Requirement: Set down every entry exactly as it stands, omitting any picture.
─── Data extracts ───
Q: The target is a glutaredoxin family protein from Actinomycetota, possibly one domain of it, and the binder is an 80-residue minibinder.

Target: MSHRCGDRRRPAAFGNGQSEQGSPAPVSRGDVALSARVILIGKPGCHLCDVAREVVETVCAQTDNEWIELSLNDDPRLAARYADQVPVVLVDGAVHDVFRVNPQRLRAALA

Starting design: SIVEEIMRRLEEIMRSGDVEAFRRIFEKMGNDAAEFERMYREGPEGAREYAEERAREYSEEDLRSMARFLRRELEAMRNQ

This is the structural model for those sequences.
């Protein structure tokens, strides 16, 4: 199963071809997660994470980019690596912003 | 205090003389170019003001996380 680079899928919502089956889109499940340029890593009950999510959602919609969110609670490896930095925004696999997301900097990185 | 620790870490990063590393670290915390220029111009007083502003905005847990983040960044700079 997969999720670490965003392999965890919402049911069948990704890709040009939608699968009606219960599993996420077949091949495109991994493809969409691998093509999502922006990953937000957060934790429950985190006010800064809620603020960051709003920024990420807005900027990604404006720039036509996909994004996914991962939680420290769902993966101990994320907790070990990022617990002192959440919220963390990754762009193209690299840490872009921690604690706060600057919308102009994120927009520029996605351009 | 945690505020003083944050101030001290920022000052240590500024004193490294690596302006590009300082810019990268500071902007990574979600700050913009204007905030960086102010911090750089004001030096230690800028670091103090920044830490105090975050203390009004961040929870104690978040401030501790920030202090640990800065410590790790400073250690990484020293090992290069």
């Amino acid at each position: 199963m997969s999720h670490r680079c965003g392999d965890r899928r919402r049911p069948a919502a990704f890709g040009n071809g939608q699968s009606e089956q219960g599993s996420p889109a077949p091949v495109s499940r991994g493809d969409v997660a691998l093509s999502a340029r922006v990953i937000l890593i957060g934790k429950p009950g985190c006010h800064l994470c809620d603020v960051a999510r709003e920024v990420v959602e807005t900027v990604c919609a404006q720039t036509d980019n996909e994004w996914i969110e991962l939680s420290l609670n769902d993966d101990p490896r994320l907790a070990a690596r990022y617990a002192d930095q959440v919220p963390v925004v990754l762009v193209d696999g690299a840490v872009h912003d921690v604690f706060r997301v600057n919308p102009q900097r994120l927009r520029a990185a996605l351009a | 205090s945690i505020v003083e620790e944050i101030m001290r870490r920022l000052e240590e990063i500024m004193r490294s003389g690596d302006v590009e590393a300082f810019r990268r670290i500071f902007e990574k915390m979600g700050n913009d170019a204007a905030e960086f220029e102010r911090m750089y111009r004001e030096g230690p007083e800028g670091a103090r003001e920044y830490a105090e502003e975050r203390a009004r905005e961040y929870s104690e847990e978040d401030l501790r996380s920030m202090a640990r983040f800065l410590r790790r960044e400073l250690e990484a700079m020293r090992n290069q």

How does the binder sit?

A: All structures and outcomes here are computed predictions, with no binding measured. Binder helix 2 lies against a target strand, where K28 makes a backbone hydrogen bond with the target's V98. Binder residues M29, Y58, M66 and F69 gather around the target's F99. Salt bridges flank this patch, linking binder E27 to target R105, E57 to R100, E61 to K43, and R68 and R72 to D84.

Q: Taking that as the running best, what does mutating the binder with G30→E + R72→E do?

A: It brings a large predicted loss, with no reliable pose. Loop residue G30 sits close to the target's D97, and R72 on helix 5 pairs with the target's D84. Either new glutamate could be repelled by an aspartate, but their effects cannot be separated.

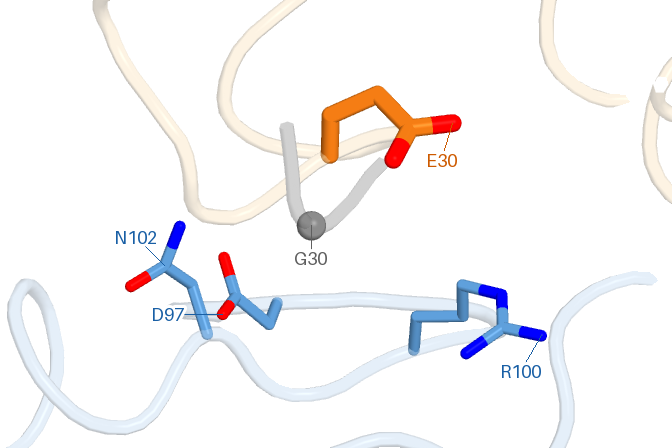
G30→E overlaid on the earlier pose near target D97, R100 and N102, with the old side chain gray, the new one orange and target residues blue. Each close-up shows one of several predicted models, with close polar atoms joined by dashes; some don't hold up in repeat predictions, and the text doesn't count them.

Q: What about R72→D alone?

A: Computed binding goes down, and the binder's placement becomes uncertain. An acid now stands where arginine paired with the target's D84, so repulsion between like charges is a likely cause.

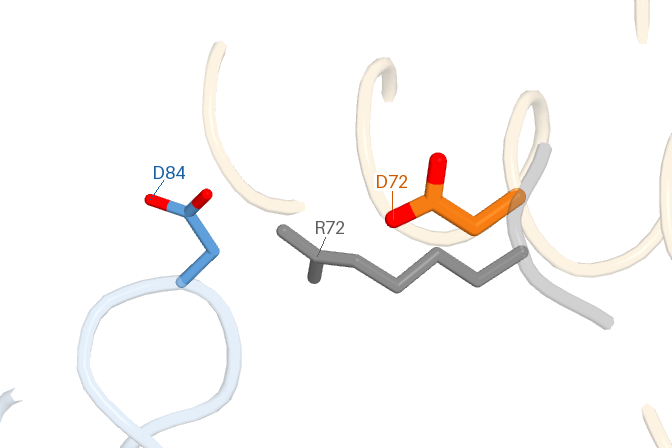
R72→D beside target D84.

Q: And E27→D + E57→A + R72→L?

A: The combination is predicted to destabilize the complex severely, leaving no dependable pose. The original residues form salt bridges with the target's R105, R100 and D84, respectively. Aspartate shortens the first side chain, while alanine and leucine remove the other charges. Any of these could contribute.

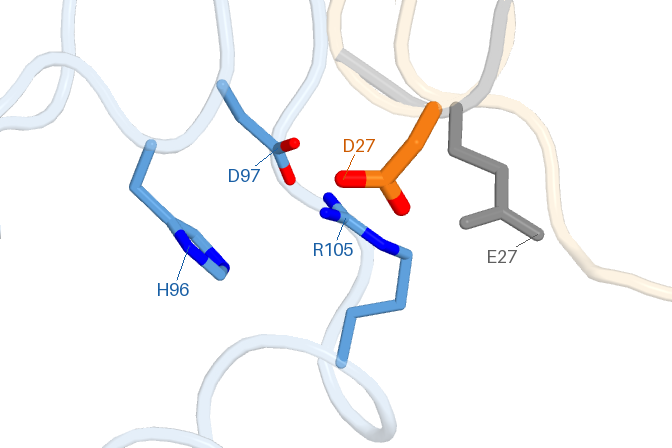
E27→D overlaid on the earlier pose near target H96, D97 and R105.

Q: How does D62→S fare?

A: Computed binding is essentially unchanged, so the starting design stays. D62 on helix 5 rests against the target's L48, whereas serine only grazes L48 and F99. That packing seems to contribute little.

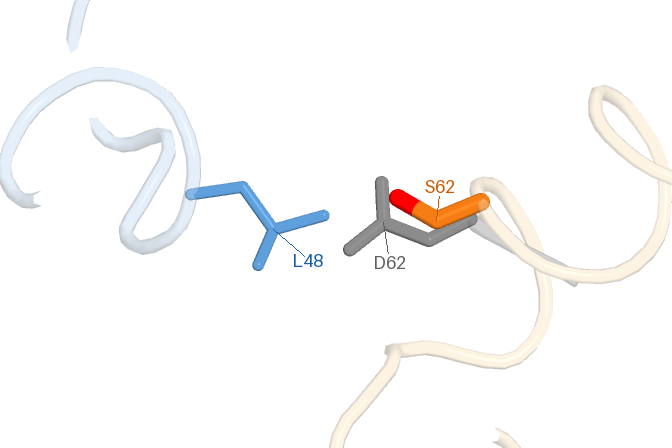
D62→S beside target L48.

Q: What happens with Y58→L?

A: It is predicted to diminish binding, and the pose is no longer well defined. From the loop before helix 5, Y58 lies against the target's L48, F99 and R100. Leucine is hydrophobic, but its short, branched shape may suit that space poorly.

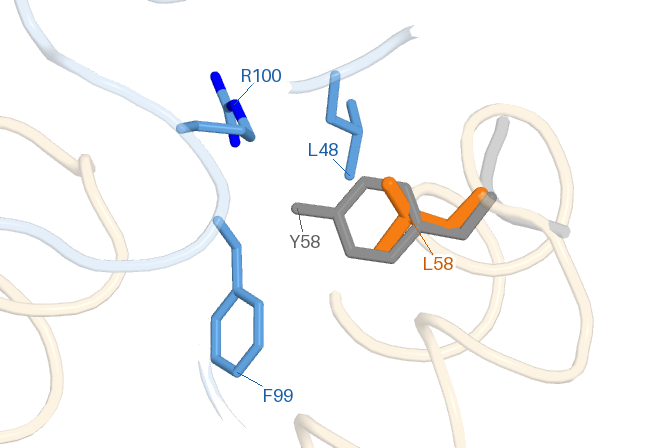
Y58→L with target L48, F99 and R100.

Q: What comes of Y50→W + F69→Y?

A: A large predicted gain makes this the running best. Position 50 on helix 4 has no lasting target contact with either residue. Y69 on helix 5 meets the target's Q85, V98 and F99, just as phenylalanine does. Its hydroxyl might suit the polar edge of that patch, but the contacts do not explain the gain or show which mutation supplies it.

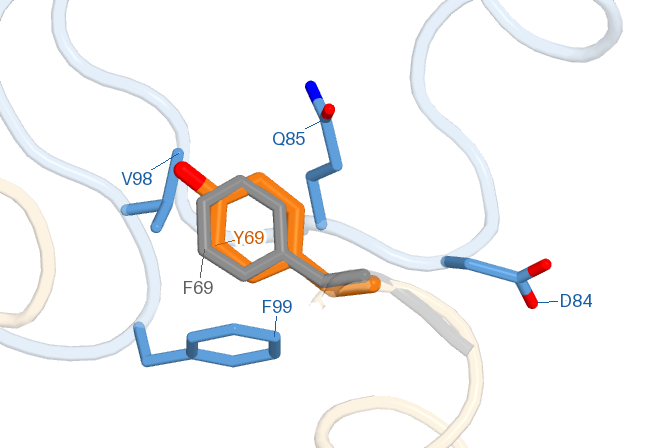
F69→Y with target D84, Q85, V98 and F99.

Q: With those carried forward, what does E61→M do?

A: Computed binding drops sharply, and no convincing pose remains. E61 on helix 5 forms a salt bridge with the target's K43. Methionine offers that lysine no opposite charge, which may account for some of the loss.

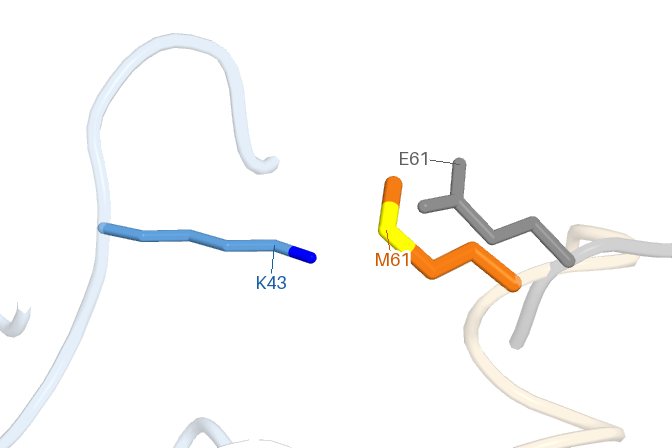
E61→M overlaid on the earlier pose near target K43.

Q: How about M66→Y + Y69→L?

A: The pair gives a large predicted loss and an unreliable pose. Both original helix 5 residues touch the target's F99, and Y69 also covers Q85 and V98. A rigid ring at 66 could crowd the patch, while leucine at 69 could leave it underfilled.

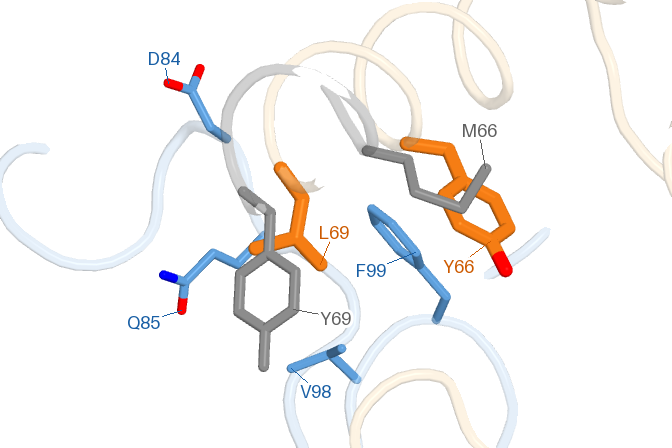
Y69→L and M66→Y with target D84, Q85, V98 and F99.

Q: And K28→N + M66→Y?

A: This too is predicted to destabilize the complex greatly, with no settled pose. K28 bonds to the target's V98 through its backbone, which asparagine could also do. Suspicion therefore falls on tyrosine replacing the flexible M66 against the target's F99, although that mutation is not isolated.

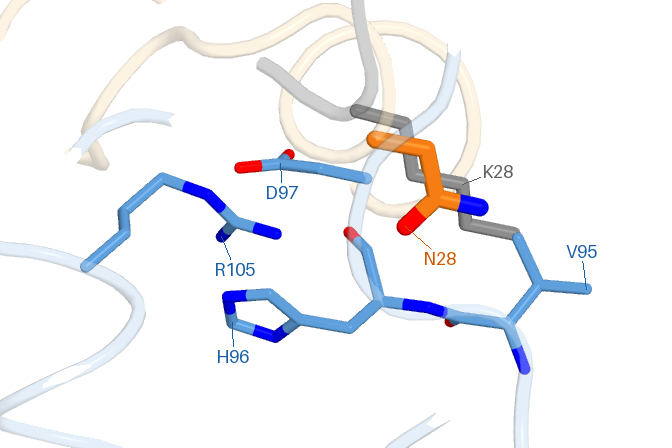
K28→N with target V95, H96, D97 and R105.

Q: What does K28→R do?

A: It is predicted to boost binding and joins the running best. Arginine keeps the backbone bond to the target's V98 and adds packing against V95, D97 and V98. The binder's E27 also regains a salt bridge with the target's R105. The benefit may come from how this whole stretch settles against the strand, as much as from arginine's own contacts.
───
Response:
Q: The target is a glutaredoxin family protein from Actinomycetota, possibly one domain of it, and the binder is an 80-residue minibinder.

Target: MSHRCGDRRRPAAFGNGQSEQGSPAPVSRGDVALSARVILIGKPGCHLCDVAREVVETVCAQTDNEWIELSLNDDPRLAARYADQVPVVLVDGAVHDVFRVNPQRLRAALA

Starting design: SIVEEIMRRLEEIMRSGDVEAFRRIFEKMGNDAAEFERMYREGPEGAREYAEERAREYSEEDLRSMARFLRRELEAMRNQ

This is the structural model for those sequences.
């Protein structure tokens, strides 16, 4: 199963071809997660994470980019690596912003 | 205090003389170019003001996380 680079899928919502089956889109499940340029890593009950999510959602919609969110609670490896930095925004696999997301900097990185 | 620790870490990063590393670290915390220029111009007083502003905005847990983040960044700079 997969999720670490965003392999965890919402049911069948990704890709040009939608699968009606219960599993996420077949091949495109991994493809969409691998093509999502922006990953937000957060934790429950985190006010800064809620603020960051709003920024990420807005900027990604404006720039036509996909994004996914991962939680420290769902993966101990994320907790070990990022617990002192959440919220963390990754762009193209690299840490872009921690604690706060600057919308102009994120927009520029996605351009 | 945690505020003083944050101030001290920022000052240590500024004193490294690596302006590009300082810019990268500071902007990574979600700050913009204007905030960086102010911090750089004001030096230690800028670091103090920044830490105090975050203390009004961040929870104690978040401030501790920030202090640990800065410590790790400073250690990484020293090992290069």
């Amino acid at each position: 199963m997969s999720h670490r680079c965003g392999d965890r899928r919402r049911p069948a919502a990704f890709g040009n071809g939608q699968s009606e089956q219960g599993s996420p889109a077949p091949v495109s499940r991994g493809d969409v997660a691998l093509s999502a340029r922006v990953i937000l890593i957060g934790k429950p009950g985190c006010h800064l994470c809620d603020v960051a999510r709003e920024v990420v959602e807005t900027v990604c919609a404006q720039t036509d980019n996909e994004w996914i969110e991962l939680s420290l609670n769902d993966d101990p490896r994320l907790a070990a690596r990022y617990a002192d930095q959440v919220p963390v925004v990754l762009v193209d696999g690299a840490v872009h912003d921690v604690f706060r997301v600057n919308p102009q900097r994120l927009r520029a990185a996605l351009a | 205090s945690i505020v003083e620790e944050i101030m001290r870490r920022l000052e240590e990063i500024m004193r490294s003389g690596d302006v590009e590393a300082f810019r990268r670290i500071f902007e990574k915390m979600g700050n913009d170019a204007a905030e960086f220029e102010r911090m750089y111009r004001e030096g230690p007083e800028g670091a103090r003001e920044y830490a105090e502003e975050r203390a009004r905005e961040y929870s104690e847990e978040d401030l501790r996380s920030m202090a640990r983040f800065l410590r790790r960044e400073l250690e990484a700079m020293r090992n290069q």

How does the binder sit?

A: All structures and outcomes here are computed predictions, with no binding measured. Binder helix 2 lies against a target strand, where K28 makes a backbone hydrogen bond with the target's V98. Binder residues M29, Y58, M66 and F69 gather around the target's F99. Salt bridges flank this patch, linking binder E27 to target R105, E57 to R100, E61 to K43, and R68 and R72 to D84.

Q: Taking that as the running best, what does mutating the binder with G30→E + R72→E do?

A: It brings a large predicted loss, with no reliable pose. Loop residue G30 sits close to the target's D97, and R72 on helix 5 pairs with the target's D84. Either new glutamate could be repelled by an aspartate, but their effects cannot be separated.

G30→E overlaid on the earlier pose near target D97, R100 and N102, with the old side chain gray, the new one orange and target residues blue. Each close-up shows one of several predicted models, with close polar atoms joined by dashes; some don't hold up in repeat predictions, and the text doesn't count them.

Q: What about R72→D alone?

A: Computed binding goes down, and the binder's placement becomes uncertain. An acid now stands where arginine paired with the target's D84, so repulsion between like charges is a likely cause.

R72→D beside target D84.

Q: And E27→D + E57→A + R72→L?

A: The combination is predicted to destabilize the complex severely, leaving no dependable pose. The original residues form salt bridges with the target's R105, R100 and D84, respectively. Aspartate shortens the first side chain, while alanine and leucine remove the other charges. Any of these could contribute.

E27→D overlaid on the earlier pose near target H96, D97 and R105.

Q: How does D62→S fare?

A: Computed binding is essentially unchanged, so the starting design stays. D62 on helix 5 rests against the target's L48, whereas serine only grazes L48 and F99. That packing seems to contribute little.

D62→S beside target L48.

Q: What happens with Y58→L?

A: It is predicted to diminish binding, and the pose is no longer well defined. From the loop before helix 5, Y58 lies against the target's L48, F99 and R100. Leucine is hydrophobic, but its short, branched shape may suit that space poorly.

Y58→L with target L48, F99 and R100.

Q: What comes of Y50→W + F69→Y?

A: A large predicted gain makes this the running best. Position 50 on helix 4 has no lasting target contact with either residue. Y69 on helix 5 meets the target's Q85, V98 and F99, just as phenylalanine does. Its hydroxyl might suit the polar edge of that patch, but the contacts do not explain the gain or show which mutation supplies it.

F69→Y with target D84, Q85, V98 and F99.

Q: With those carried forward, what does E61→M do?

A: Computed binding drops sharply, and no convincing pose remains. E61 on helix 5 forms a salt bridge with the target's K43. Methionine offers that lysine no opposite charge, which may account for some of the loss.

E61→M overlaid on the earlier pose near target K43.

Q: How about M66→Y + Y69→L?

A: The pair gives a large predicted loss and an unreliable pose. Both original helix 5 residues touch the target's F99, and Y69 also covers Q85 and V98. A rigid ring at 66 could crowd the patch, while leucine at 69 could leave it underfilled.

Y69→L and M66→Y with target D84, Q85, V98 and F99.

Q: And K28→N + M66→Y?

A: This too is predicted to destabilize the complex greatly, with no settled pose. K28 bonds to the target's V98 through its backbone, which asparagine could also do. Suspicion therefore falls on tyrosine replacing the flexible M66 against the target's F99, although that mutation is not isolated.

K28→N with target V95, H96, D97 and R105.

Q: What does K28→R do?

A: It is predicted to boost binding and joins the running best. Arginine keeps the backbone bond to the target's V98 and adds packing against V95, D97 and V98. The binder's E27 also regains a salt bridge with the target's R105. The benefit may come from how this whole stretch settles against the strand, as much as from arginine's own contacts.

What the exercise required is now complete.